Description of the task ::
From the line containing "All structures and" down to the line containing "Problem: Does modelled", copy out the entries below exactly, both lines included, and nothing else; pictures do not belong in the copy.

Data for this task ::
=-=-=
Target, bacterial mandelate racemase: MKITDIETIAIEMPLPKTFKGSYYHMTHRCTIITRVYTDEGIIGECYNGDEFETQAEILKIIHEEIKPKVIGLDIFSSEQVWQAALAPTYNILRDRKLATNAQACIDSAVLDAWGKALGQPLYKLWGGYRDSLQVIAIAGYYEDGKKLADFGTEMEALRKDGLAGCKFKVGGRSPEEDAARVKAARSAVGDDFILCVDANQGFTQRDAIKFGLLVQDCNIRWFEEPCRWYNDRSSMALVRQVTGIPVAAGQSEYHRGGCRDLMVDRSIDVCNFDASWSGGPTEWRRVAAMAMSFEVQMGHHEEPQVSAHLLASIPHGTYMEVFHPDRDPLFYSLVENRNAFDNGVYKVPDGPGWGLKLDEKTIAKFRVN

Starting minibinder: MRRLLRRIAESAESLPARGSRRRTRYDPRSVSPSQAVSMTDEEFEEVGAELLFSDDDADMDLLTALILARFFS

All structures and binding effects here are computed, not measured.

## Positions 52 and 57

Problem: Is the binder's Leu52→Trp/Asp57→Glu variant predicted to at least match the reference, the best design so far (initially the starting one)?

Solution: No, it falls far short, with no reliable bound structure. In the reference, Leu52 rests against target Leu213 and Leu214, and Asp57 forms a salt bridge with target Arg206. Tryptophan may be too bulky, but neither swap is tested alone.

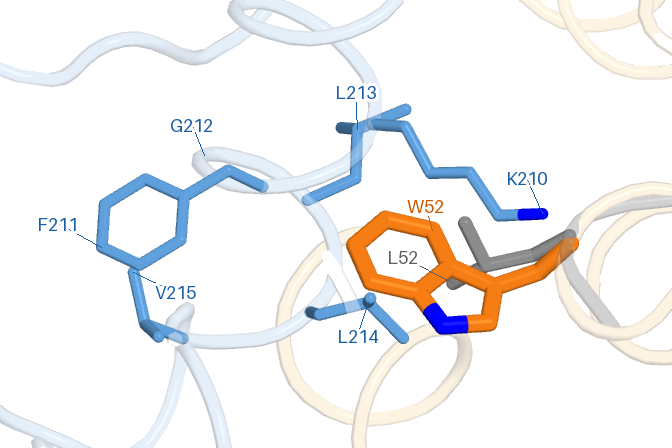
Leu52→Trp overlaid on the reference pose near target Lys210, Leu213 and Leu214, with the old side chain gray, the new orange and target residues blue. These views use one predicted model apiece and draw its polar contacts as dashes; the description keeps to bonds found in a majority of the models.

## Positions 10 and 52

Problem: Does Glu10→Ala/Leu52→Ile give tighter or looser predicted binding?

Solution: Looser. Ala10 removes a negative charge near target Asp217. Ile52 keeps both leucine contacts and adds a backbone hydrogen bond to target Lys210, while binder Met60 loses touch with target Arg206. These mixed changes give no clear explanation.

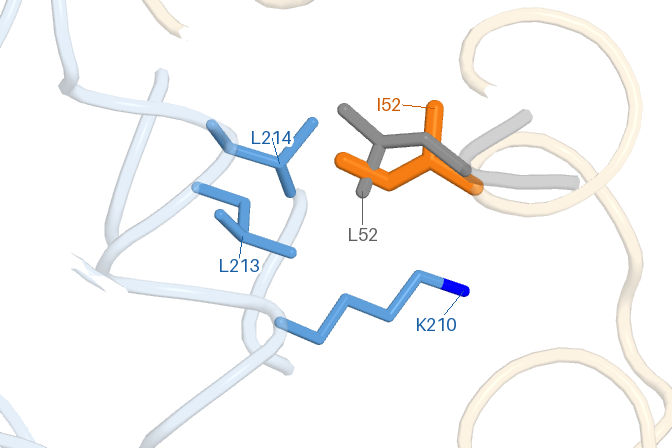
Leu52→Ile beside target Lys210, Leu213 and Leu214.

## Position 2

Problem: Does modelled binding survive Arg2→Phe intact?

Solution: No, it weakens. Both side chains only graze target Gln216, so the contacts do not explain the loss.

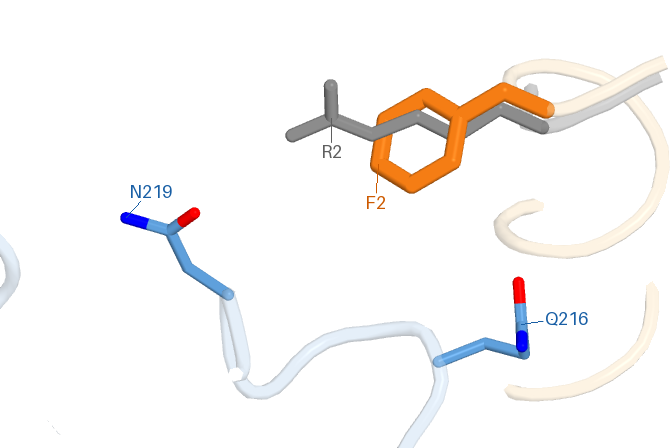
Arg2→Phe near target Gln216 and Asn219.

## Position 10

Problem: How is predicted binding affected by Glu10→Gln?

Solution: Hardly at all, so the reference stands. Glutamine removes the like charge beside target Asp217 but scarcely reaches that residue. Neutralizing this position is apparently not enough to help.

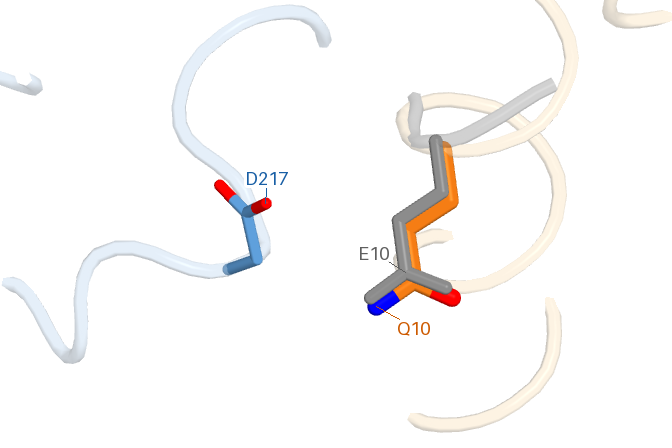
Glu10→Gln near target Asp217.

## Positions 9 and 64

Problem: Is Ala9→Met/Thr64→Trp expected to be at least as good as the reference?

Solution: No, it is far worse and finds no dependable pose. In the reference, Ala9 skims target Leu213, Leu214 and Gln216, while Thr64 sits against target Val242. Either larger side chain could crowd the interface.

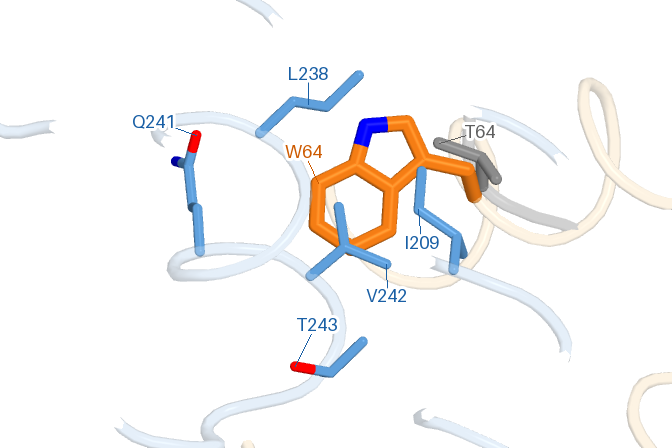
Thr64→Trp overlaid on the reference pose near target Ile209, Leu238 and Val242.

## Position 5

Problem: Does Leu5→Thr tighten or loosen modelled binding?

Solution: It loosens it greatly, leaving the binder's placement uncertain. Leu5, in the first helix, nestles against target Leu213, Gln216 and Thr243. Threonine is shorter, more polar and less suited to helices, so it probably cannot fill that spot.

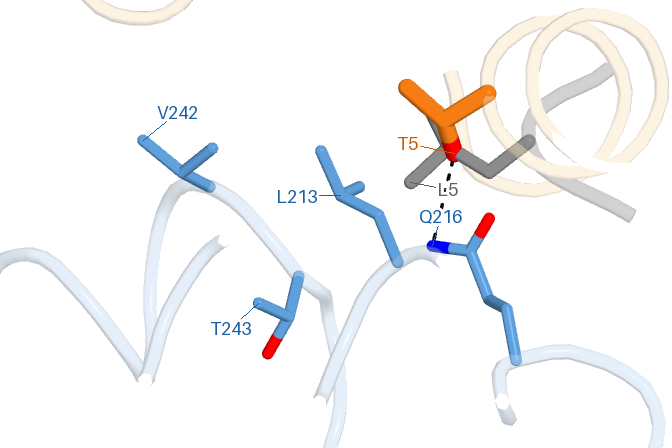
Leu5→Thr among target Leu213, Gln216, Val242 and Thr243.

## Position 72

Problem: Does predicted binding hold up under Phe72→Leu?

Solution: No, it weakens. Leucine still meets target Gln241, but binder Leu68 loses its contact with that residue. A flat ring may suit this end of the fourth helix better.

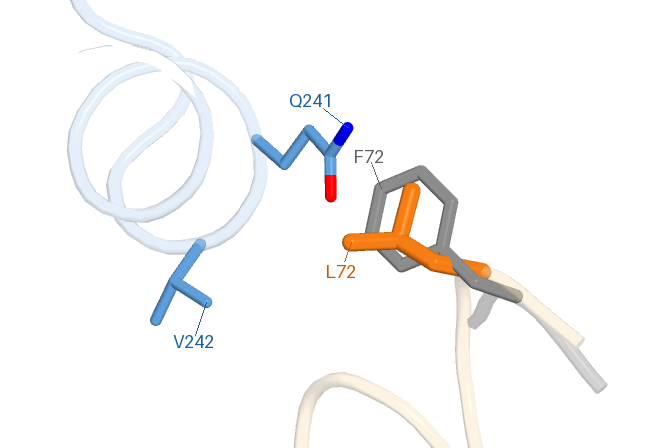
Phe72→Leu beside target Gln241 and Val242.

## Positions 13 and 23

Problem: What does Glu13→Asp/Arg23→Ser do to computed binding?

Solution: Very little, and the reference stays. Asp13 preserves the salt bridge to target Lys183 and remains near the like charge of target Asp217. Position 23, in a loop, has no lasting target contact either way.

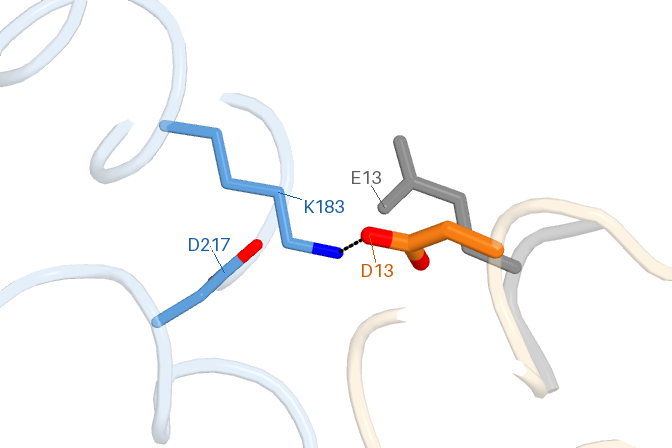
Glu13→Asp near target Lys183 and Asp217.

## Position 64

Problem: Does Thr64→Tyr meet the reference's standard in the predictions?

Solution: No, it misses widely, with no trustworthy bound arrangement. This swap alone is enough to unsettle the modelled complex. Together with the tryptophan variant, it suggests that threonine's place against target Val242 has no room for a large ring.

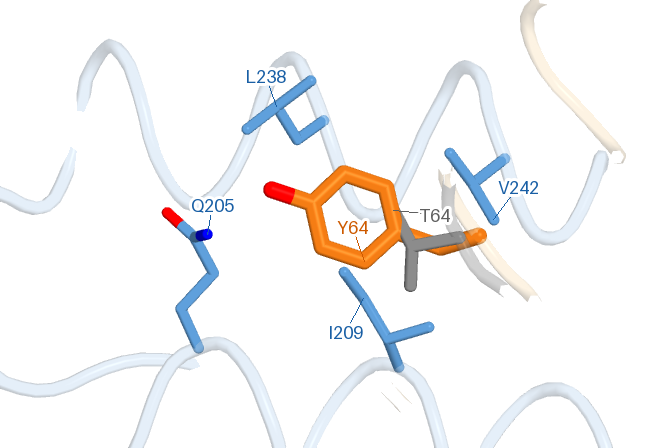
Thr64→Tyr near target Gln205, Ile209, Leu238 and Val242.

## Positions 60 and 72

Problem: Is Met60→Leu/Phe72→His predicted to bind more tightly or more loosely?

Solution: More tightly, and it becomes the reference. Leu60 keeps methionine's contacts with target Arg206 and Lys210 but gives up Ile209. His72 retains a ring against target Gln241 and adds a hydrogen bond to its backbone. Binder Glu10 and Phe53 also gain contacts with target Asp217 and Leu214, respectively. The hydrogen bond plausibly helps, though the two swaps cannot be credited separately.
=-=-=
Solution for this task ::
All structures and binding effects here are computed, not measured.

## Positions 52 and 57

Problem: Is the binder's Leu52→Trp/Asp57→Glu variant predicted to at least match the reference, the best design so far (initially the starting one)?

Solution: No, it falls far short, with no reliable bound structure. In the reference, Leu52 rests against target Leu213 and Leu214, and Asp57 forms a salt bridge with target Arg206. Tryptophan may be too bulky, but neither swap is tested alone.

Leu52→Trp overlaid on the reference pose near target Lys210, Leu213 and Leu214, with the old side chain gray, the new orange and target residues blue. These views use one predicted model apiece and draw its polar contacts as dashes; the description keeps to bonds found in a majority of the models.

## Positions 10 and 52

Problem: Does Glu10→Ala/Leu52→Ile give tighter or looser predicted binding?

Solution: Looser. Ala10 removes a negative charge near target Asp217. Ile52 keeps both leucine contacts and adds a backbone hydrogen bond to target Lys210, while binder Met60 loses touch with target Arg206. These mixed changes give no clear explanation.

Leu52→Ile beside target Lys210, Leu213 and Leu214.

## Position 2

Problem: Does modelled binding survive Arg2→Phe intact?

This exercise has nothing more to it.